Learn About Me: Ferdouse

Research


I have long standing interest in Statistical Genetics. My methodological, computational and collaborative work address high-throughput genomic data. I am primarily interested in development and application of statistical methods to human genome data sets to identify genes determining complex diseases and phenotypes. I was motivated in methodological and computational development toward current direction while doing my MS in Mathematical Statistics under supervision of Mir Masoom Ali. My methodological development was reinforced, along with collaborative work, during my PhD research under the direction of Eleanor Feingold in the Department of Biostatistics at University of Pittsburgh. The main focus of my dissertation thesis was to develop a regionally smoothed meta-analysis method for GWAS data sets. I also developed human meiotic recombination scoring method for complex pedigree structures.

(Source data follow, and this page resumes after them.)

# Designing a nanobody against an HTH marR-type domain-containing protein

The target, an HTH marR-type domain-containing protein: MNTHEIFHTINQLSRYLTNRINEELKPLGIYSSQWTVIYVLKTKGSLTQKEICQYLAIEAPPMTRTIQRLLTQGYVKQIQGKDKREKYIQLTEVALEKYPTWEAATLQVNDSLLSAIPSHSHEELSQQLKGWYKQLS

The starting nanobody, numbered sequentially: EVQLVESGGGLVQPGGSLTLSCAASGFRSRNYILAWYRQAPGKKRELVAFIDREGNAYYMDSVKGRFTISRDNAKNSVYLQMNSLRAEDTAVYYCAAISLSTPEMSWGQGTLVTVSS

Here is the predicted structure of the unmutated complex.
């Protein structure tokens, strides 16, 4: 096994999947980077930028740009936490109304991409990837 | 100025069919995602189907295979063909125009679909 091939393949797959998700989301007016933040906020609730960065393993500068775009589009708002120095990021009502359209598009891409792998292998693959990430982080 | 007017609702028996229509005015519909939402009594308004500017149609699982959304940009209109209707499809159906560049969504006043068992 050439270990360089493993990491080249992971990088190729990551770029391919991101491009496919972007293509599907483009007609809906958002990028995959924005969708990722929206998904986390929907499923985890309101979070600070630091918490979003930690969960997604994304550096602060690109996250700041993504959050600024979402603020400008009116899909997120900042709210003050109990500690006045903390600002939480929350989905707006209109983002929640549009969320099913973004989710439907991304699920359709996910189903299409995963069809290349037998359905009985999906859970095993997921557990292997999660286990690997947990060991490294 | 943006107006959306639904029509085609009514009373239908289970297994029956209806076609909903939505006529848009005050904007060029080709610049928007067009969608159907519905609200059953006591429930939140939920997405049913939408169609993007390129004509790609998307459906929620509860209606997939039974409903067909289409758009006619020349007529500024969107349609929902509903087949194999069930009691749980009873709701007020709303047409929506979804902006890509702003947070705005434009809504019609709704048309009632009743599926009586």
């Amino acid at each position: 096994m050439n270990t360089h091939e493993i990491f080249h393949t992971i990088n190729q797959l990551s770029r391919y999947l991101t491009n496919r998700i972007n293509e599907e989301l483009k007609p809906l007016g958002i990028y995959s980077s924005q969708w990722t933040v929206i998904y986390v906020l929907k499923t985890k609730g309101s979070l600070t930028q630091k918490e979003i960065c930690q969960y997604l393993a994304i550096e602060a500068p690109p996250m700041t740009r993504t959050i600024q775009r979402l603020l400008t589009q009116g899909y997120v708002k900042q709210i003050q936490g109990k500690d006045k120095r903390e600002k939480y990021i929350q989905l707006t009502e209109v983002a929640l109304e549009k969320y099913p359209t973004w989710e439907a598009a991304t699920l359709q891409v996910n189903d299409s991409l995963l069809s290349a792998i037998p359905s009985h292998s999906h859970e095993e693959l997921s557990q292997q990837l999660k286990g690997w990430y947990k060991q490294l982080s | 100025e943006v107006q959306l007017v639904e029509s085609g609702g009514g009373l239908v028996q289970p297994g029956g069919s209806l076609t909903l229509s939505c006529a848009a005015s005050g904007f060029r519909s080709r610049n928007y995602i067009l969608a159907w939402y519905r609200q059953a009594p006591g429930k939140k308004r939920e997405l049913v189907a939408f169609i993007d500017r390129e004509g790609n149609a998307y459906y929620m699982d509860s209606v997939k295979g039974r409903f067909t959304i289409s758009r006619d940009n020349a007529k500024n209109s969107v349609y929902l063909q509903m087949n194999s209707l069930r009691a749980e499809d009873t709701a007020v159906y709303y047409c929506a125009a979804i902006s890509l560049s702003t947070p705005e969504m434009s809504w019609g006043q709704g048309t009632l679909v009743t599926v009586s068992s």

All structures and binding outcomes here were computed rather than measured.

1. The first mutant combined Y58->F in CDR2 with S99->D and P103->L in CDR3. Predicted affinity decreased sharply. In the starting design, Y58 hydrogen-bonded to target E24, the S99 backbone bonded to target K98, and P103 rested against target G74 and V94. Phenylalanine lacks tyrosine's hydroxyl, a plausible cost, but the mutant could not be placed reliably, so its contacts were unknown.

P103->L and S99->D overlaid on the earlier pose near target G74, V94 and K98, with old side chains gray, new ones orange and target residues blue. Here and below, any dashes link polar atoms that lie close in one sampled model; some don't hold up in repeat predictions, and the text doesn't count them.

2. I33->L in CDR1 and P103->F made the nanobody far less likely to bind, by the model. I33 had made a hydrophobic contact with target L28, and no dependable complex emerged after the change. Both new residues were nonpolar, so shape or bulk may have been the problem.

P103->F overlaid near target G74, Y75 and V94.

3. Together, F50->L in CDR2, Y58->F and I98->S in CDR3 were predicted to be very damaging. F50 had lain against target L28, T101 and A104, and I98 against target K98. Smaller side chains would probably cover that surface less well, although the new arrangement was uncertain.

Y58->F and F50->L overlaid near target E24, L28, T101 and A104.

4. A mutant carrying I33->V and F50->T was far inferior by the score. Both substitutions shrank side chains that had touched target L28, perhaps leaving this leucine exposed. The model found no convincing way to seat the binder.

Currently I am working with Terri Beaty and Ingo Ruczinski as a postdoctoral fellow in Johns Hopkins Bloomberg School of Public Health. My research interests intersect with statistical genetics, genetic epidemiology of complex diseases, and bioinformatics. Currently I am involved with different collaborative studies on genetic epidemiology of oral cleft and a study of chronic obstructive pulmonary disease. My primary objective is to develop statistical and computational methods for different types of high-throughput genomics data including targeted sequencing data, whole exome sequencing data, and whole genome sequencing data.